═══ Exercise input ═══

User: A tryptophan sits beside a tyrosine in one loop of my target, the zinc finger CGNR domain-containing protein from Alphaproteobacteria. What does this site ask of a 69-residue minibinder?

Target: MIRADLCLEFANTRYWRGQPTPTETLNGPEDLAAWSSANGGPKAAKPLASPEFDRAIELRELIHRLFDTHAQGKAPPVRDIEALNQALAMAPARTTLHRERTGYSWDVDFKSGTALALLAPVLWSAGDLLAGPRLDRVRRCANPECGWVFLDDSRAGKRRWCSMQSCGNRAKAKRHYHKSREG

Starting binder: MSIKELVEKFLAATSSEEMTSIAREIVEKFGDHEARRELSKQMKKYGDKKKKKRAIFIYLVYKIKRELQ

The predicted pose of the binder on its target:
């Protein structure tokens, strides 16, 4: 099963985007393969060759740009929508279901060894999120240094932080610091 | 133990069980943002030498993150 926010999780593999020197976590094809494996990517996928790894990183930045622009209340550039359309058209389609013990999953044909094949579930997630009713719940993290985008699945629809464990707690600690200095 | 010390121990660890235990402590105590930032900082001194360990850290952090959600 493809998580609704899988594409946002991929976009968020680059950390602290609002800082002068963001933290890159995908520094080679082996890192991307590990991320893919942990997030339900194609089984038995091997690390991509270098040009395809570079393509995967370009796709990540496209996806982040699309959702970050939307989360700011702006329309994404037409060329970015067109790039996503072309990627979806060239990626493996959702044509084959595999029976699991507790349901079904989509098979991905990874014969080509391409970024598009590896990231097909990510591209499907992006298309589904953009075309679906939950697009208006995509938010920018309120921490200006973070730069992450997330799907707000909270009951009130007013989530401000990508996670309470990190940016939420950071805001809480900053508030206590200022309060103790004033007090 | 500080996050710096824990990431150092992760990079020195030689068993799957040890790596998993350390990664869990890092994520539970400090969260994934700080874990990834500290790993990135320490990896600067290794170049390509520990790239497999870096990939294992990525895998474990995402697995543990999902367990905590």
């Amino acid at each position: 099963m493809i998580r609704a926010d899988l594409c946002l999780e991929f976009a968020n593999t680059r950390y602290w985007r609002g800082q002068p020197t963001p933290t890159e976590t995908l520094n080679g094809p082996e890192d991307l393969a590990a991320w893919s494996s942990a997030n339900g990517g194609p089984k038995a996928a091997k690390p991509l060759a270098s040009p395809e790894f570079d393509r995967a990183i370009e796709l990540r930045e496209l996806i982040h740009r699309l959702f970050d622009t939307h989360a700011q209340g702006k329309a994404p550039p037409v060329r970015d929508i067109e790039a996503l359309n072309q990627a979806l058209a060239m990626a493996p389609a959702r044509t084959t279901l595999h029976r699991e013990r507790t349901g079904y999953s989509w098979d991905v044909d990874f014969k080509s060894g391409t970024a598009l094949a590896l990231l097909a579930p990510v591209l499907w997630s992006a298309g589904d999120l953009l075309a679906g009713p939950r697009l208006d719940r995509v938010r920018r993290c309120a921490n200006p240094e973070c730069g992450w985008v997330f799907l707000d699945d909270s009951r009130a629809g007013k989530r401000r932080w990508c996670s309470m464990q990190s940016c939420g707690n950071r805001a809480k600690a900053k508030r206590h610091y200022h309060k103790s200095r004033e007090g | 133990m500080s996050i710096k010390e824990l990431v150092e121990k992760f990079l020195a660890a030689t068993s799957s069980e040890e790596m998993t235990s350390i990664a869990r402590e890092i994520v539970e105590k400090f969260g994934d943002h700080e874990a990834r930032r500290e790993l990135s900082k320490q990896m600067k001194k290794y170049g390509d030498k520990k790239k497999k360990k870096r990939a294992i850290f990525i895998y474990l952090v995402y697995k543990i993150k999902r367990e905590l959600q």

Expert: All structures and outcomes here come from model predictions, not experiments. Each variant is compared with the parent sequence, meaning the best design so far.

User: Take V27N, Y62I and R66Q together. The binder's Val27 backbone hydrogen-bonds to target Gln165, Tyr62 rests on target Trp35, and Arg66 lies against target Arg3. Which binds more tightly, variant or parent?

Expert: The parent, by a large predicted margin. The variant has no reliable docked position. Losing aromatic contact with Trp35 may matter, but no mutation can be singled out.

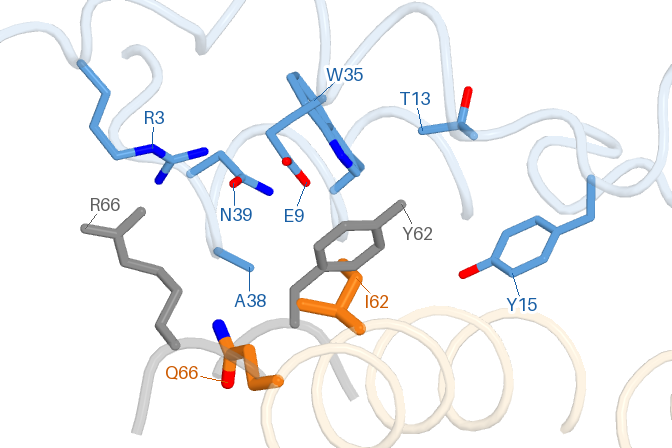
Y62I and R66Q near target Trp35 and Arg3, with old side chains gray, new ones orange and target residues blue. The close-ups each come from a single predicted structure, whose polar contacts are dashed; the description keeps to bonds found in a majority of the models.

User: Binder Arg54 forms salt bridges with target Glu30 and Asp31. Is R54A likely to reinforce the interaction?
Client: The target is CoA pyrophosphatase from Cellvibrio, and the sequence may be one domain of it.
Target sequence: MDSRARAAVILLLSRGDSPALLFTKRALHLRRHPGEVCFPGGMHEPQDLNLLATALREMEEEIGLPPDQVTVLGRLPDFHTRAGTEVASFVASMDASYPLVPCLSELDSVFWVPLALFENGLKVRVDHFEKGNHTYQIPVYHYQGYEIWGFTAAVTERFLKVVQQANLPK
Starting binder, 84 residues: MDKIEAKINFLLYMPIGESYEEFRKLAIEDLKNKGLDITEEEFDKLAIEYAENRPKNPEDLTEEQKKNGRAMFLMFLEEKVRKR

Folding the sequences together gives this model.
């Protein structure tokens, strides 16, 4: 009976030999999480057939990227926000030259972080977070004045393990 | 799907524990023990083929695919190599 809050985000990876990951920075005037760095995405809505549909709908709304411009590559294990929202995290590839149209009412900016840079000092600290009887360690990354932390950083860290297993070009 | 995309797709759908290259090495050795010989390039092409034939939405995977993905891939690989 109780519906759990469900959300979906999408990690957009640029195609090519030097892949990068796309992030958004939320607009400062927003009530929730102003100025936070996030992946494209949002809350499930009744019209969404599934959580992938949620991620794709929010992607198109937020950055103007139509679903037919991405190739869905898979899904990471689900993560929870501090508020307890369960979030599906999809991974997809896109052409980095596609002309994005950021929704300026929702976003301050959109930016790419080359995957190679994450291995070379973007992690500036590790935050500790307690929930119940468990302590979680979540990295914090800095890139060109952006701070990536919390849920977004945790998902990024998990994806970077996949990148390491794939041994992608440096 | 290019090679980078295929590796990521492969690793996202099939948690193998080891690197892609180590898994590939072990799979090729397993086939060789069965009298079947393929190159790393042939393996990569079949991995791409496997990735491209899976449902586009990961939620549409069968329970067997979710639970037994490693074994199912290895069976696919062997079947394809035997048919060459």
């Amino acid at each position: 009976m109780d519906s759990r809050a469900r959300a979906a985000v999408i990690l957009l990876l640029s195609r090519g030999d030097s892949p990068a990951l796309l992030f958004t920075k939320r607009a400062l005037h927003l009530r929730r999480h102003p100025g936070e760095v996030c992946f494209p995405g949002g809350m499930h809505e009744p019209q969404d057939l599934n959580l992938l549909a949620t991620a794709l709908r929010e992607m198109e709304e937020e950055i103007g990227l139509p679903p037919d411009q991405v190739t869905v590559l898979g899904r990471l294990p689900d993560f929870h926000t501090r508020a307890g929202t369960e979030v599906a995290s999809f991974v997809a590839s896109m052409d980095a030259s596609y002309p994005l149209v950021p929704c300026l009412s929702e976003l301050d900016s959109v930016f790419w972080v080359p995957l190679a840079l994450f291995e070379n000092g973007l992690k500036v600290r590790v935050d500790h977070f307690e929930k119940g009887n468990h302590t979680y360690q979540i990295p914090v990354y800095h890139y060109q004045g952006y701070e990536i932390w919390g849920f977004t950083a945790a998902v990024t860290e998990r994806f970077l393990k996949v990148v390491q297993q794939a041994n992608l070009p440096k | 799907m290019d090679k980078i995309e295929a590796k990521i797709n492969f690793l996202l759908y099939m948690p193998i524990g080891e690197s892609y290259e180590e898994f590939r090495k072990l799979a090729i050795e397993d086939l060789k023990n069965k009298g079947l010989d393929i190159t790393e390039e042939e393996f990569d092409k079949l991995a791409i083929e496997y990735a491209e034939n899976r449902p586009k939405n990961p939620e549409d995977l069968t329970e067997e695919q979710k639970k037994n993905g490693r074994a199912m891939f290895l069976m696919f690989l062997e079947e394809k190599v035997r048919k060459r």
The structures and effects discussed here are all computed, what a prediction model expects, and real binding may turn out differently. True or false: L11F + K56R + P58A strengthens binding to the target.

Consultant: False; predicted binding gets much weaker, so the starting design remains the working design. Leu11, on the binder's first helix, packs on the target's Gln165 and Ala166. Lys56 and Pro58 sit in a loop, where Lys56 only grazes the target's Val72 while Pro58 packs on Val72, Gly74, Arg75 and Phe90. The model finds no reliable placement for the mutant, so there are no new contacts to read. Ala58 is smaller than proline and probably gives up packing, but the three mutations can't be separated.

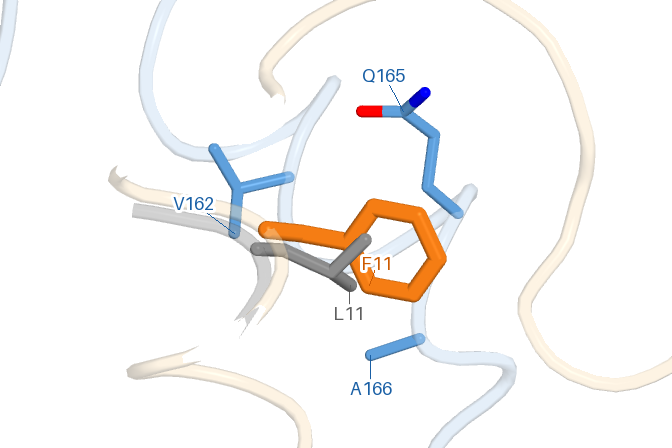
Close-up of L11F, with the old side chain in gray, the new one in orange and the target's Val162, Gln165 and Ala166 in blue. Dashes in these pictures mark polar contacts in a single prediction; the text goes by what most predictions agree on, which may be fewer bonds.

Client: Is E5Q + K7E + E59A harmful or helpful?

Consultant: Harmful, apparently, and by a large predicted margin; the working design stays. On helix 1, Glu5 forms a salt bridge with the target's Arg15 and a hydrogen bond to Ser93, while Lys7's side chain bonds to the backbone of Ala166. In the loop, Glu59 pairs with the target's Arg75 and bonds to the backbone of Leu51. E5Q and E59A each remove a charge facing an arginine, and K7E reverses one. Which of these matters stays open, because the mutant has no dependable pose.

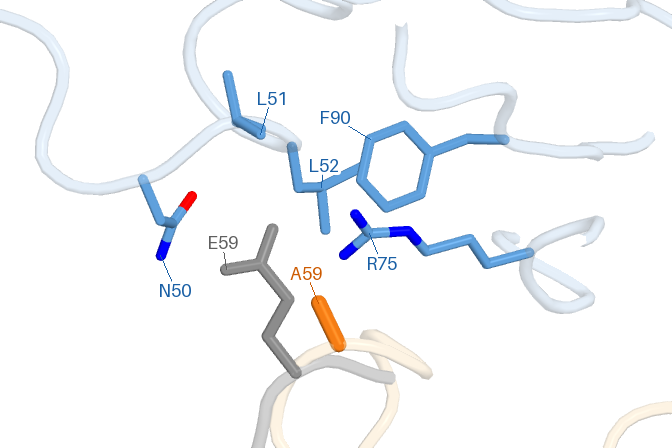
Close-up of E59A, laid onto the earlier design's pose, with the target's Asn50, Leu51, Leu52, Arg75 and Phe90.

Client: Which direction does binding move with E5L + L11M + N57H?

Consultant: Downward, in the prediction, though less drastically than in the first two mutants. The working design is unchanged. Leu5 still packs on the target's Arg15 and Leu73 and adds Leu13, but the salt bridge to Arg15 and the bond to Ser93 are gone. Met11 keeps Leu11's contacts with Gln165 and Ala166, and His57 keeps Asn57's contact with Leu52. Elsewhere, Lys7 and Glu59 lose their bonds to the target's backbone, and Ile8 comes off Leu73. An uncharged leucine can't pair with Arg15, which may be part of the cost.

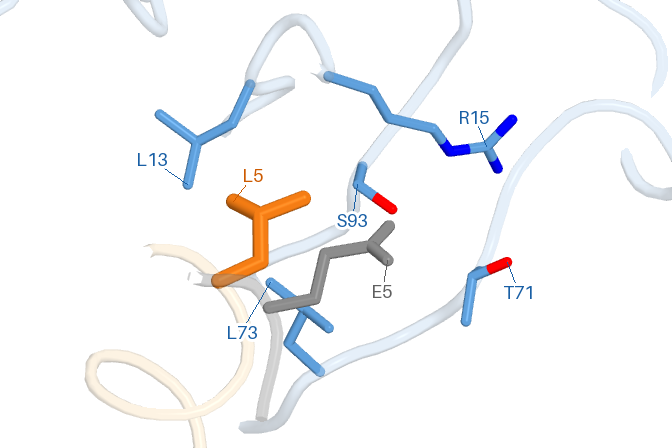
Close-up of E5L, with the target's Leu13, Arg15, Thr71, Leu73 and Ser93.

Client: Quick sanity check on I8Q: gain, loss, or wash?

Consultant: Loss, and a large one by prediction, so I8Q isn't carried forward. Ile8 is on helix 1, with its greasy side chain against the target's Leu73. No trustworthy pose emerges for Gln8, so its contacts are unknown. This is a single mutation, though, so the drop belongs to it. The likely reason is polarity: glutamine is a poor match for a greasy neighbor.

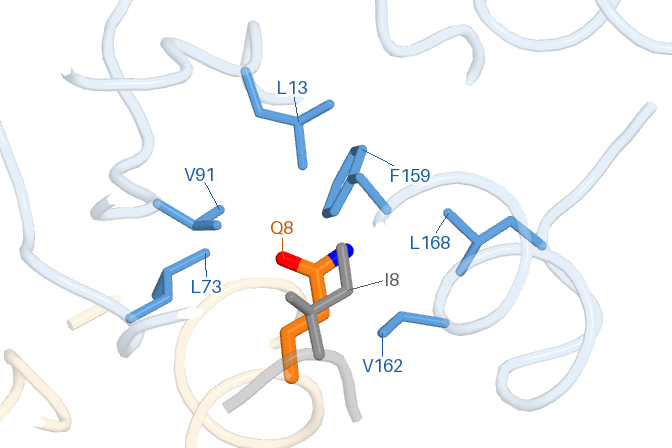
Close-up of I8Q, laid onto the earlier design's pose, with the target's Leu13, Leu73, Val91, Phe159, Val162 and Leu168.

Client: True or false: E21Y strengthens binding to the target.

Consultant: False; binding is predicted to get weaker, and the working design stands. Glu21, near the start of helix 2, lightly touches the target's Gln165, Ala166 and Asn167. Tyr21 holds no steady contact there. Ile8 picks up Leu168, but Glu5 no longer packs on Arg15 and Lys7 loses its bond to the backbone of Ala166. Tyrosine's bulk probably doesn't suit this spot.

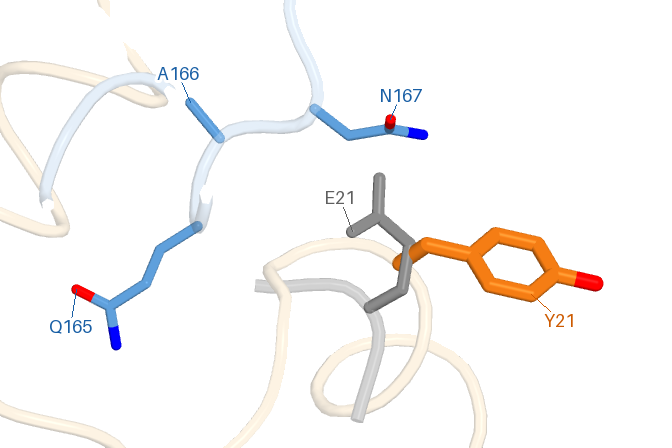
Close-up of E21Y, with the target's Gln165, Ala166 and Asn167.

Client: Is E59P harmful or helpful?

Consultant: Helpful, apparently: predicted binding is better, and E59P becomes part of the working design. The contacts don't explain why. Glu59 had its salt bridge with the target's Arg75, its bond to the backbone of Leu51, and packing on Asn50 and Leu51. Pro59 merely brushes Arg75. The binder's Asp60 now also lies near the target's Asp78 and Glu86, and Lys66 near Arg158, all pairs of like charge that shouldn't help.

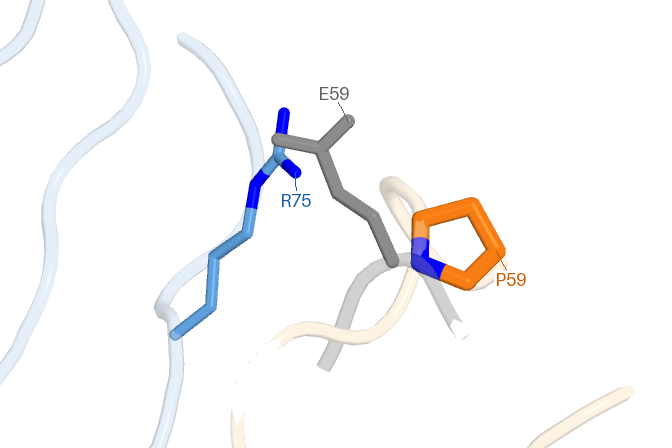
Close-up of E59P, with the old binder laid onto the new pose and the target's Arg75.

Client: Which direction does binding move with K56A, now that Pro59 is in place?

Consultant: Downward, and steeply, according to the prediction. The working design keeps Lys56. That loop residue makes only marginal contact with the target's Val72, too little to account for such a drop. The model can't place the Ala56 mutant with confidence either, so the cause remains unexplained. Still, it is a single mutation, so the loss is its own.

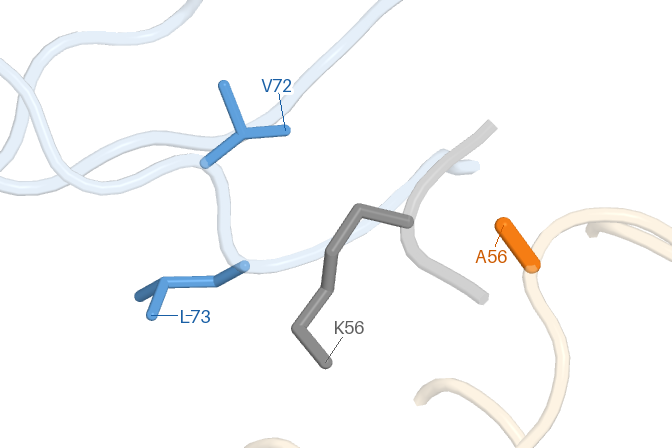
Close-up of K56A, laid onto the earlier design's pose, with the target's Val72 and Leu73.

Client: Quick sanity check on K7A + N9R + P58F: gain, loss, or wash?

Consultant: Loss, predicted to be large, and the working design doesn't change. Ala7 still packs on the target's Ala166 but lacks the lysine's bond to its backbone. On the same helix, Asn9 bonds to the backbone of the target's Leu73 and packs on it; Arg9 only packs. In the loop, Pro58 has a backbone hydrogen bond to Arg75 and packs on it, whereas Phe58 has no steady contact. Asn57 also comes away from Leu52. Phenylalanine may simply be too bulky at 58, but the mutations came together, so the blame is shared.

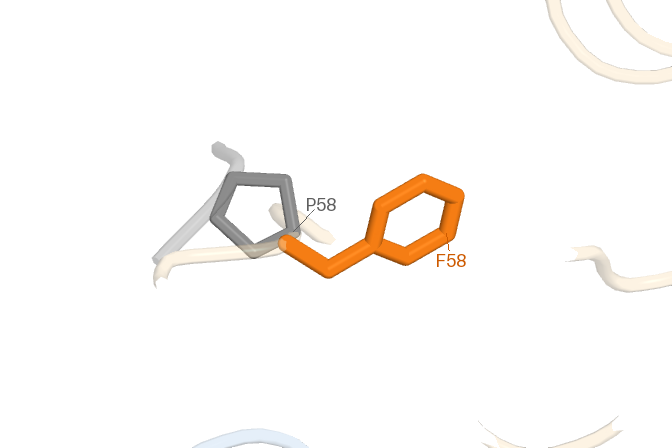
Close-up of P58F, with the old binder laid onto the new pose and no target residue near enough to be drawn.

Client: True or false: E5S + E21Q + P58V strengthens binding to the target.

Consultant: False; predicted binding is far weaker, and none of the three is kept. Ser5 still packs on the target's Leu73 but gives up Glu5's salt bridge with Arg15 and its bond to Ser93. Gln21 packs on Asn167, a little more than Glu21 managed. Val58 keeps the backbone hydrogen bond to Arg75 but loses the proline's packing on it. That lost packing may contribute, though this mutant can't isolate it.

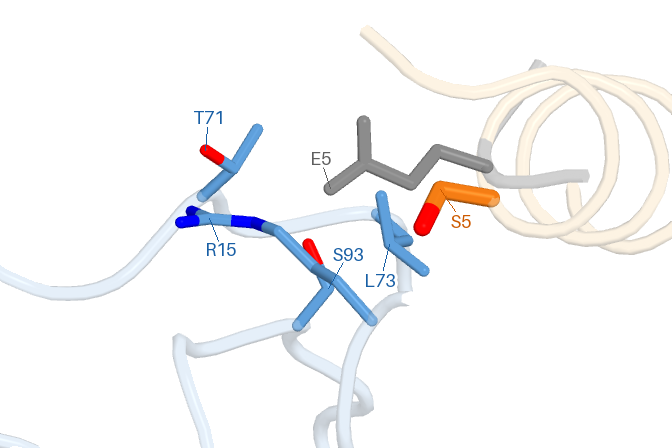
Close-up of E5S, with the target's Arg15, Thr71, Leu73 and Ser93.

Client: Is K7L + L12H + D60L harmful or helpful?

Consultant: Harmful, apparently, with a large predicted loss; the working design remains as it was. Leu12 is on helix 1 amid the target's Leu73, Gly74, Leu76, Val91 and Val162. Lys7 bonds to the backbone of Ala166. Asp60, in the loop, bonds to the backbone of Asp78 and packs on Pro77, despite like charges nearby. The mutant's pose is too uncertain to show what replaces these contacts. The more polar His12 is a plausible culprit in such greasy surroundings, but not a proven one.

═══

**What the task requires**
One number is the whole answer: how many lines in the records contain "check".

**Solution to the exercise**
2